COLUMBUS - The Republican who has made repealing the income tax part of his platform in challenging Ohio Gov. Ted Strickland in November has signed a pledge saying he would oppose and veto any effort to raise taxes.
Former Congressman John Kasich signed the "taxpayer protection pledge" sponsored by the conservative Americans for Tax Reform. He also signed the pledge during his tenure in the U.S. House.
Mr. Kasich "knows that lower taxes are the key to creating jobs and reviving our economy," said campaign spokesman Rob Nichols. He said Mr. Kasich would offer a comprehensive plan to create jobs to generate tax revenue when balancing the next state budget. The state faces a potential multibillion-dollar deficit for the 2011 tax year.
Mr. Strickland never signed such a pledge and views them as "gimmicks," his campaign spokesman, Lis Smith, said. "I think it's outrageous that John Kasich would sign this pledge when he has consistently refused to provide any details about his plans," she said.
She said the Democratic governor believes a tax increase would be unwise because the United States and Ohio are seeing the start of an economic recovery.

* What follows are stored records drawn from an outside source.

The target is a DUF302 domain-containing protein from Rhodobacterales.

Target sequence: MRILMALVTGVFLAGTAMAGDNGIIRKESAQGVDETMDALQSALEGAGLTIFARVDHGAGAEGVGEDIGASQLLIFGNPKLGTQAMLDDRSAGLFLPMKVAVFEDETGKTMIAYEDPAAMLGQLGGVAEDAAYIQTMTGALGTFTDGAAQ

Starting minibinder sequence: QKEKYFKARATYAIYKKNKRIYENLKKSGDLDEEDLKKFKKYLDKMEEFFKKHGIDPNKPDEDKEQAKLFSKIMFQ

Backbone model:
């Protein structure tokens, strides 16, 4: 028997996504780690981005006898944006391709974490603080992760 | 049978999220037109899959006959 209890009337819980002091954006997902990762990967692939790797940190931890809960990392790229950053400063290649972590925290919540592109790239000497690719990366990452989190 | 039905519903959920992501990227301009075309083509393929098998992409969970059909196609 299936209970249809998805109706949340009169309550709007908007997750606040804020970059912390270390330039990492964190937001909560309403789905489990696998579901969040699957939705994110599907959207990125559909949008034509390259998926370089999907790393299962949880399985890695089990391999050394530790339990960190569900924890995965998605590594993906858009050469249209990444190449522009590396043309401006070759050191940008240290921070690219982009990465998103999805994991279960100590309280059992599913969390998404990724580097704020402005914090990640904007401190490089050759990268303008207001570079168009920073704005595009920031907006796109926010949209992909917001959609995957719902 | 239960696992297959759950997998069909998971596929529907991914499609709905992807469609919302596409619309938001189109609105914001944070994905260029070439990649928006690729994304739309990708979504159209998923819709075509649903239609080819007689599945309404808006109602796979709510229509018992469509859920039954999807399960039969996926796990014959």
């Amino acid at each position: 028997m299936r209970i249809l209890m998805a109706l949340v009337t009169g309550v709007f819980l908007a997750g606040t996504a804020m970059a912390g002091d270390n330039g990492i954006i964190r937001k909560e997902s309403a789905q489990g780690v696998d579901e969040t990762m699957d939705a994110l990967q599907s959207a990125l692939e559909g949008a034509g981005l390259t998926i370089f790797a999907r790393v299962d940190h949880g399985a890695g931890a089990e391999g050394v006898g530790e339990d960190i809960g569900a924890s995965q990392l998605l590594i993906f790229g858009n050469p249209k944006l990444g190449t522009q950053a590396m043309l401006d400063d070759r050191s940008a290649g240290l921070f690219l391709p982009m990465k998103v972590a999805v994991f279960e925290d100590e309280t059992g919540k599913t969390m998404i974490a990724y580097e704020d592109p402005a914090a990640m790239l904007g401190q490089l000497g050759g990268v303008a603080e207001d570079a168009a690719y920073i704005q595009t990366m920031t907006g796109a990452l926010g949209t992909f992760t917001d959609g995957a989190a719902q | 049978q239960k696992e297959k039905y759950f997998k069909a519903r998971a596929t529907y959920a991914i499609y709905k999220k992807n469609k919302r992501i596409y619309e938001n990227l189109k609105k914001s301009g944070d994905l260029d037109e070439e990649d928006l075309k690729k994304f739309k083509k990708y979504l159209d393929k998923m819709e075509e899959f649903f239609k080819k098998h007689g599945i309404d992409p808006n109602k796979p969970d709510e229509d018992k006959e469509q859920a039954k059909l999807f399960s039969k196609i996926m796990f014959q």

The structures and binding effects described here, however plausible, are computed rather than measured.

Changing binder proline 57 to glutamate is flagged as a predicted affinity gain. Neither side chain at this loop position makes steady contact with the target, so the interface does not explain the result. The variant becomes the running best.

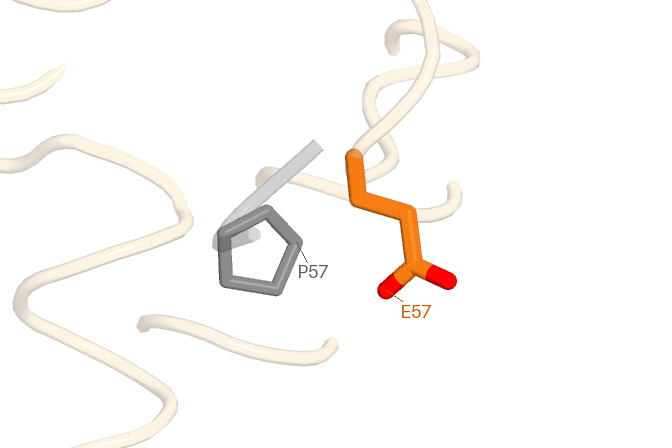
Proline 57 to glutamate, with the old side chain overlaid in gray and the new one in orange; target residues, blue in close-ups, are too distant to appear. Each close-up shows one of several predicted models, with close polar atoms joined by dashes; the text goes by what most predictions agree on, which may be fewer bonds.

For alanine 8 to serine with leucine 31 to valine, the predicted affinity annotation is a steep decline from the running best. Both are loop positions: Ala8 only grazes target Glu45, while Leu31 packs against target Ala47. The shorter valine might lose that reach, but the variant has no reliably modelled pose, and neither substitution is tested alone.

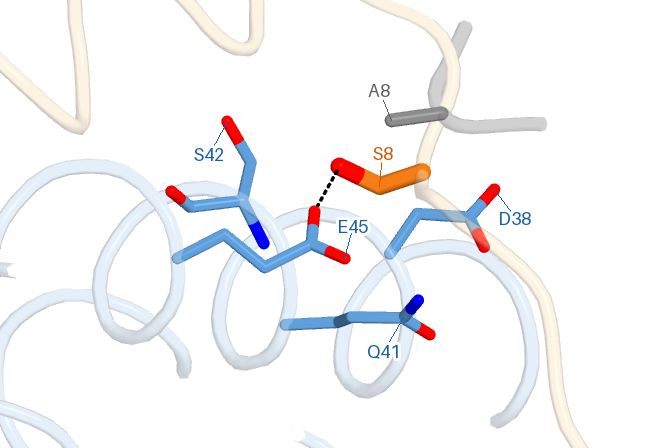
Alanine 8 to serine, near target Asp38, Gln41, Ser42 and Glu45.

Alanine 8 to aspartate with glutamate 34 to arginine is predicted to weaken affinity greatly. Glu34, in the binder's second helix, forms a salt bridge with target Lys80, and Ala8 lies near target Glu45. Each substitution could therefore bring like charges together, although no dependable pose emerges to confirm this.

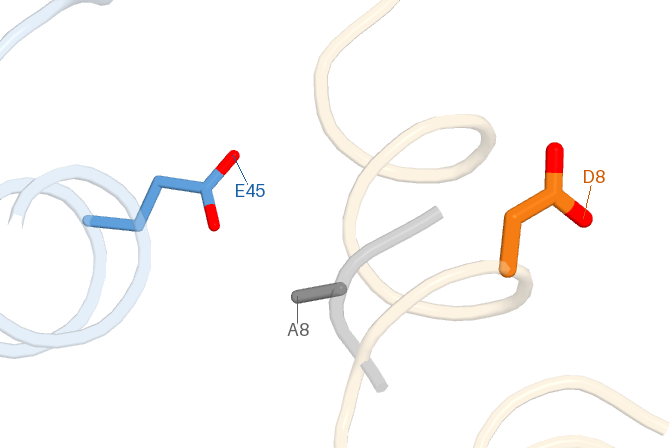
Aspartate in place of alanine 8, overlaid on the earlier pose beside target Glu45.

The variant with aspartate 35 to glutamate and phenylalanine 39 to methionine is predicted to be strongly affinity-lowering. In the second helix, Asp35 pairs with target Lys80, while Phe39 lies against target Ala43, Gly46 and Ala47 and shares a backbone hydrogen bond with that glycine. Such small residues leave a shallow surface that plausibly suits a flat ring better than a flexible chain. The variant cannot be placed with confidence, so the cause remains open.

Mr. Kasich served in Congress for 18 years beginning in 1983, presiding over the House Budget Committee when it balanced the federal budget for the first time in decades. He later worked as a managing director for Lehman Brothers in New York.
Repealing the income tax is central to his gubernatorial campaign, but he has said he doesn't know how long it will take.

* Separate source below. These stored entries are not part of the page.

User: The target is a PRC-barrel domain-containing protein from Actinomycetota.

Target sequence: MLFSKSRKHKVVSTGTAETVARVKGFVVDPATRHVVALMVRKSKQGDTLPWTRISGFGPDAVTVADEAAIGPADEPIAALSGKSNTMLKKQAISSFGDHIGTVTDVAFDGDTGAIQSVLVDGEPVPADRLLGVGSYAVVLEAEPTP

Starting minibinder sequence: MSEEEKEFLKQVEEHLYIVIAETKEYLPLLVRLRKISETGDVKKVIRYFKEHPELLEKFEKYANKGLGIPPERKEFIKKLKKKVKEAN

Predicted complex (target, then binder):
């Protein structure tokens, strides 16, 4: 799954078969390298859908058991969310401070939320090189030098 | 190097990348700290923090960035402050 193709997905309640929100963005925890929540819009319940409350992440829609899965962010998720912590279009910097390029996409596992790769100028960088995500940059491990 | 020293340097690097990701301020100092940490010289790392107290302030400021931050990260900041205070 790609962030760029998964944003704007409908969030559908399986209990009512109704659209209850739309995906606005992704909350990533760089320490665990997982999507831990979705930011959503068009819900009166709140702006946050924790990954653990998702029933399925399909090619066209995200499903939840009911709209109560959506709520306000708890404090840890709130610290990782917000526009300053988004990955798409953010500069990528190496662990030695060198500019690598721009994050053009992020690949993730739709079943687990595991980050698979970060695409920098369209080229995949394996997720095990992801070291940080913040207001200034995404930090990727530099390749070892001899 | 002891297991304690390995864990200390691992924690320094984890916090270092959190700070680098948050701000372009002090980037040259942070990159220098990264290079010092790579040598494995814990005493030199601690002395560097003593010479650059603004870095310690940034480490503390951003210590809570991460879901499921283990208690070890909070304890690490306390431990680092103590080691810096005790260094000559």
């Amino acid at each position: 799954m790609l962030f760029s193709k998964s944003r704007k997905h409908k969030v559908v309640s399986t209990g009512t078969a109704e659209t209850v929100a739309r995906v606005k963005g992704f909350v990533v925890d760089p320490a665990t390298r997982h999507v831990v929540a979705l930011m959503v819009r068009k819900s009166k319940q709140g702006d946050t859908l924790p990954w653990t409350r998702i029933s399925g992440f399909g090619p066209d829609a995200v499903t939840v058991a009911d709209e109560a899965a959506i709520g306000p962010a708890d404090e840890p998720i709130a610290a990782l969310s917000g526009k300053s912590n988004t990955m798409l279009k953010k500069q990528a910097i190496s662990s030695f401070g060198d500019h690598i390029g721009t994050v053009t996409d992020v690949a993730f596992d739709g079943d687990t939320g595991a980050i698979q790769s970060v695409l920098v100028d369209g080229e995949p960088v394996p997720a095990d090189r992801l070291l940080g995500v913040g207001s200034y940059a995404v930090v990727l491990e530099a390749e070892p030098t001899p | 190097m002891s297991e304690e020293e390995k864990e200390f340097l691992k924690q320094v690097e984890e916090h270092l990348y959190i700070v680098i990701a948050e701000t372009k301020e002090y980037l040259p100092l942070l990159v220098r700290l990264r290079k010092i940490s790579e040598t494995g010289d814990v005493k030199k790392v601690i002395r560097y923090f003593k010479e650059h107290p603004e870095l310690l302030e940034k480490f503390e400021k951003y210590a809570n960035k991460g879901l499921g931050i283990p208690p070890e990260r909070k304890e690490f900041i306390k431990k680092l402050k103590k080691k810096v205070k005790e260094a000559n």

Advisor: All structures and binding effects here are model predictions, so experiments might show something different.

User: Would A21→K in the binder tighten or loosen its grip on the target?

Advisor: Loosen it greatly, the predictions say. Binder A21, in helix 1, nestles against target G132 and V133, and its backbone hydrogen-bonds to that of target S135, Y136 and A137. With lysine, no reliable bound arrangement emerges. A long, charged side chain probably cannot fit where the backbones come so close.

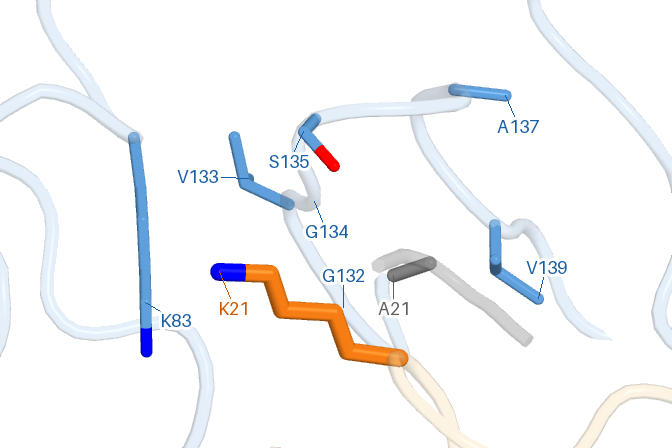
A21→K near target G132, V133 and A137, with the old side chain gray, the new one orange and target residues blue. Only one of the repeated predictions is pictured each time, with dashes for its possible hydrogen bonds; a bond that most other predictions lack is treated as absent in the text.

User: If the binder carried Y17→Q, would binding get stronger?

Ohio's income tax is the state's second largest source of revenue behind sales taxes, and legislative analysts have determined that a 10-year tax phase-out would cost state and local governments and libraries more than $12 billion by 2020.
Lawmakers and Mr. Strickland filled an $850 million hole in the current two-year, $51 billion budget by postponing the final phase in a series of tax cuts that began under Mr. Strickland's predecessor, Bob Taft.
The budget gap was created when the Ohio Supreme Court sidelined an earlier budget-balancing proposal to legalize video slot machines at racetracks, ruling the plan is subject to referendum. It will go before voters on Election Day.